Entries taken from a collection
*-*-*

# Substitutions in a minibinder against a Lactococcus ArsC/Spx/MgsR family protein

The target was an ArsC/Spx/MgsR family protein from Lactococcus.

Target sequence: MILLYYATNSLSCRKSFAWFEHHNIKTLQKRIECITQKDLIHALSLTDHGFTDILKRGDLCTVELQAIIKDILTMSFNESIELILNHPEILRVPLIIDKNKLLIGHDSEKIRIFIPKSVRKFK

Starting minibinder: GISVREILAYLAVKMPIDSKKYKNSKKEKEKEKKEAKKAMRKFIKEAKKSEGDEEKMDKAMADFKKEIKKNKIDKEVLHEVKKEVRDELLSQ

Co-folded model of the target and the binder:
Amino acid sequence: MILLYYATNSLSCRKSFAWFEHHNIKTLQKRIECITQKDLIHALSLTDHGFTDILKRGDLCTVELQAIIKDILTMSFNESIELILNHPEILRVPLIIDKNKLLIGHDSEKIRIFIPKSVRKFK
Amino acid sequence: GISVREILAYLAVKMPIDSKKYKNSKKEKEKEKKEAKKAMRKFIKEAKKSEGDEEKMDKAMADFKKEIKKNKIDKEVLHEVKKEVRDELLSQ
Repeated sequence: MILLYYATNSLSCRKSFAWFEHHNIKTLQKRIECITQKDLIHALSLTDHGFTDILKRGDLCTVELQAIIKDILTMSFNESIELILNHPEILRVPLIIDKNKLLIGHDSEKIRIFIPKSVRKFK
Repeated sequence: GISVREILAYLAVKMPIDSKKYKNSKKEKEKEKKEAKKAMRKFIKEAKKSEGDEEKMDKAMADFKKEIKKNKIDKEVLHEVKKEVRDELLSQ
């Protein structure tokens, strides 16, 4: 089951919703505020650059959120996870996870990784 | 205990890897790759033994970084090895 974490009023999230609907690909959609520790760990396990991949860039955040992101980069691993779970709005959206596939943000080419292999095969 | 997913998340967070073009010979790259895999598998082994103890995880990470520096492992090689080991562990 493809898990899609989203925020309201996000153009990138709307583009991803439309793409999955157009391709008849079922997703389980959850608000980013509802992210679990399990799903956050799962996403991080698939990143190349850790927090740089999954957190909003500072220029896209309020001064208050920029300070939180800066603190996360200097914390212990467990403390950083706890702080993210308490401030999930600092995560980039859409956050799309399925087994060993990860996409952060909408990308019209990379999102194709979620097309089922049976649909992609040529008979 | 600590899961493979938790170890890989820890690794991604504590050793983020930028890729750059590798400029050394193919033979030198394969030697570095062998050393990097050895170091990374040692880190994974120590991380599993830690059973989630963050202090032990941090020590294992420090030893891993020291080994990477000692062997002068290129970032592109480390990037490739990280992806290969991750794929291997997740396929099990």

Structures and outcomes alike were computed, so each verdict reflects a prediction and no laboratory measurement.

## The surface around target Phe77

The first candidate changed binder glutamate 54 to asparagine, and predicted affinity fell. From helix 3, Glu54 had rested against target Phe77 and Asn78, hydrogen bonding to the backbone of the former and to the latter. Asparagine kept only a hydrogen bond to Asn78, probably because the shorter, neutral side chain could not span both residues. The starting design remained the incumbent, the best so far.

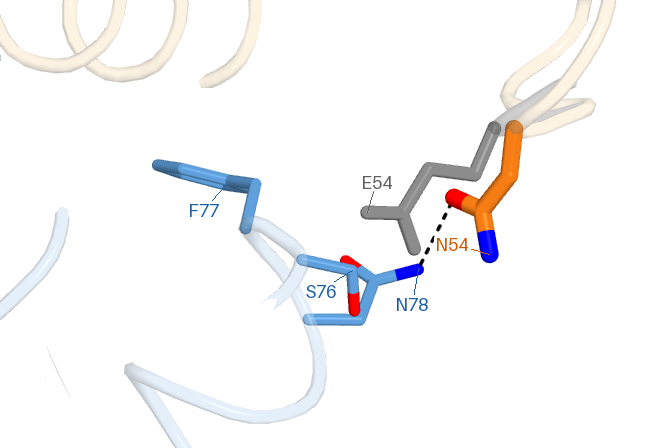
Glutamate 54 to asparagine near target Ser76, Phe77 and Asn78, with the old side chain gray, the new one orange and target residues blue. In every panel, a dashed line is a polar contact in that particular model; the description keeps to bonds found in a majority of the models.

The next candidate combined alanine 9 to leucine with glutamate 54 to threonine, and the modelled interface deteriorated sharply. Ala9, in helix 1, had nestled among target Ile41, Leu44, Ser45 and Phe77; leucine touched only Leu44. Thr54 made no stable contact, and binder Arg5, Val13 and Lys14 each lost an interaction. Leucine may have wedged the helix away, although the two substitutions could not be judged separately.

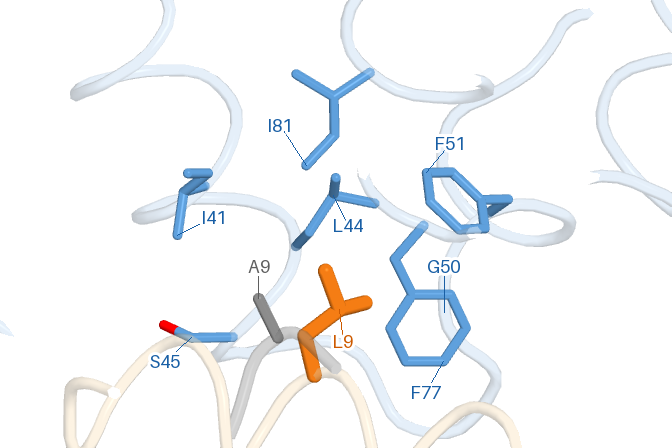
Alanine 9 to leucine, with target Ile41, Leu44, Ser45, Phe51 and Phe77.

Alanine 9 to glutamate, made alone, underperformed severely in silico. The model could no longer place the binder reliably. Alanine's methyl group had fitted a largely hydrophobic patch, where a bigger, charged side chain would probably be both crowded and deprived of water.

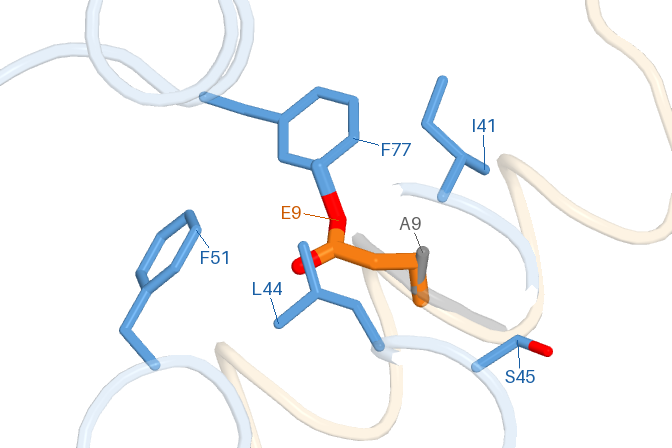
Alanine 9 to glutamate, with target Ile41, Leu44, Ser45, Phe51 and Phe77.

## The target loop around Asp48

*-*-*

PROBLEM | Wherever a line in the records contains the word "Amino", copy that line.

ANSWER AREA |
Amino acid sequence: MILLYYATNSLSCRKSFAWFEHHNIKTLQKRIECITQKDLIHALSLTDHGFTDILKRGDLCTVELQAIIKDILTMSFNESIELILNHPEILRVPLIIDKNKLLIGHDSEKIRIFIPKSVRKFK
Amino acid sequence: GISVREILAYLAVKMPIDSKKYKNSKKEKEKEKKEAKKAMRKFIKEAKKSEGDEEKMDKAMADFKKEIKKNKIDKEVLHEVKKEVRDELLSQ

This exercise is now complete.